Virus
遊「あと…高速道路であの化物に襲われた時だって…何故か狙うのは熊坂ばかり。熊坂と富恵が見張りをしてたのは3番目…。それまで、攻撃すらしてこなかったし、何よりあの時、富恵は無傷だった。それで気付いたんだが、あの化物は、もう寄生虫を入れられた化物だったんじゃないのか?そして、あの時、女子トイレで女子生徒にウィルスを投与したのはお前で、その現場を見た熊坂を口封じに殺したんだ。
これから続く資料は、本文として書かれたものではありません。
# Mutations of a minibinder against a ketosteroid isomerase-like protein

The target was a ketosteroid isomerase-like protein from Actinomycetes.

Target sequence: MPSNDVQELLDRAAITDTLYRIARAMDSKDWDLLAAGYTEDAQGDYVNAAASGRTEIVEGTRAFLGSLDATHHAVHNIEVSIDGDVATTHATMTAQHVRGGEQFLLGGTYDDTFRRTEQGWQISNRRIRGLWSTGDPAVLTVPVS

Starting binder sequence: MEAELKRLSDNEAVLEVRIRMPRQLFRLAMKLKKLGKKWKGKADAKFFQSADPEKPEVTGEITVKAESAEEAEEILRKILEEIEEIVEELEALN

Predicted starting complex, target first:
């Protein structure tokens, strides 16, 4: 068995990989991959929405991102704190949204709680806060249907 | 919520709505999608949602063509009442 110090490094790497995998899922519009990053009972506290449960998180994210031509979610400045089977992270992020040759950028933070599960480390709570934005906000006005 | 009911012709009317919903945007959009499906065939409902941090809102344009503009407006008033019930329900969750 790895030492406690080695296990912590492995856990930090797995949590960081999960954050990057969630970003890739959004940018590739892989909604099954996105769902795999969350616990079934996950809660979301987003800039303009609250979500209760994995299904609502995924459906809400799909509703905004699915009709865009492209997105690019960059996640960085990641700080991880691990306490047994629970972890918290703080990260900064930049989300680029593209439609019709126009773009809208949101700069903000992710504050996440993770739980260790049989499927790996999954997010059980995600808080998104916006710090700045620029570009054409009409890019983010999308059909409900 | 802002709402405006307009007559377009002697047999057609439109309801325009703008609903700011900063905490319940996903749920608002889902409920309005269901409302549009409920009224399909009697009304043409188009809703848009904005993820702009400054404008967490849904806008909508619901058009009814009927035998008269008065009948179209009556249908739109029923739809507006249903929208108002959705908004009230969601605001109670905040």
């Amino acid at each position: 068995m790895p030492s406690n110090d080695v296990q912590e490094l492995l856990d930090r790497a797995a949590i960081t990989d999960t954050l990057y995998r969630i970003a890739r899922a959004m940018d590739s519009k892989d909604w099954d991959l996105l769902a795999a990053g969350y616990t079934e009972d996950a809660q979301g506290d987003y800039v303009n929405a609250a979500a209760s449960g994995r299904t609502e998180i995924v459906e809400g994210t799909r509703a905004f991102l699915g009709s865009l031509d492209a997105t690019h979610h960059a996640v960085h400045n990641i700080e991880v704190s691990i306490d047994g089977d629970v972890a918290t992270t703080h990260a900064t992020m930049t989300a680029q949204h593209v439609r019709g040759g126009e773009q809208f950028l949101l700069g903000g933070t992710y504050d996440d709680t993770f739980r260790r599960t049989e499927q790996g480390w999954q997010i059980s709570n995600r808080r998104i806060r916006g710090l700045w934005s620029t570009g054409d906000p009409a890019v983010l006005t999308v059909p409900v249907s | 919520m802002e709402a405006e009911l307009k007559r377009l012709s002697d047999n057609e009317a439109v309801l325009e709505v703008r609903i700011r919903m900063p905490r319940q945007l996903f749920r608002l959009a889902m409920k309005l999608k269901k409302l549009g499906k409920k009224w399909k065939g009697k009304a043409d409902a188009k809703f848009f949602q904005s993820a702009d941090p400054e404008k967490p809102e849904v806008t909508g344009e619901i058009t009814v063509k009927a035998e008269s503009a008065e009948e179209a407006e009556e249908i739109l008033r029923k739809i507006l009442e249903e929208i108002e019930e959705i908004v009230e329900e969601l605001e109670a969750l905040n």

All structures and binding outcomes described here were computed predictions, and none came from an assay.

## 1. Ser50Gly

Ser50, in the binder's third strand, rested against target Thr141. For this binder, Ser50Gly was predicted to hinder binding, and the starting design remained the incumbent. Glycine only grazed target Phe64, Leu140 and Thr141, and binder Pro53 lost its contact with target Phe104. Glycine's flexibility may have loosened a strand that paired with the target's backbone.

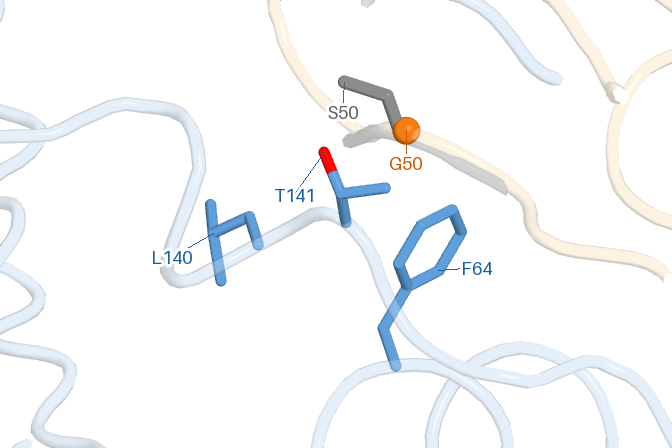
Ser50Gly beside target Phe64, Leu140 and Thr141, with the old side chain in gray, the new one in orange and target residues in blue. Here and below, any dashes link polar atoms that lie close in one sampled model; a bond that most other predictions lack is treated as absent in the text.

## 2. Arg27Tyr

…余計な事を話される前に」


少し声を低くしながら、遊志は答えた。


淳「なるほどね…。あーあ、やっちゃった。あの時、俺は黒ずくめの恰好でウィルスを投与しに言ったからね。つい言っちゃったな。…そうだよ。余計な事を言われる前に一足先にヒドラを入れた化物を日本に放しといたんだ。そして、命令して殺させたのはまぎれもない俺だよ」


淳志は平気でそんな事を口にした。


夕「そ…そんな…」


淳「そこまでは理解出来たけど…なんでみみさんも殺した事になってるのさ?」

確かにそうだった。


遊「お前、あの時……瓦礫の破片を大野の方へ蹴飛ばしただろ?アレがおかしいと思った。そして堀北なら大野を守る…と思ったんだろ?案の定…その直後に化物が出てきて堀北が大野を庇った…。何故、堀北まで襲わせた!?」


沙紀を殺すまでは分かるが、みみまで襲わせた意味が分からない。


淳「……やっぱり、兄さんはカンが鋭いよ。何故かって?S.Dと関係があったからさ。面倒な事を報告される前に襲わせたんだ。…って言っても死ななかったけど。…まぁ、死んだ方が楽だったと思うけどね」


淳志の言葉に遊志は歯軋りをした。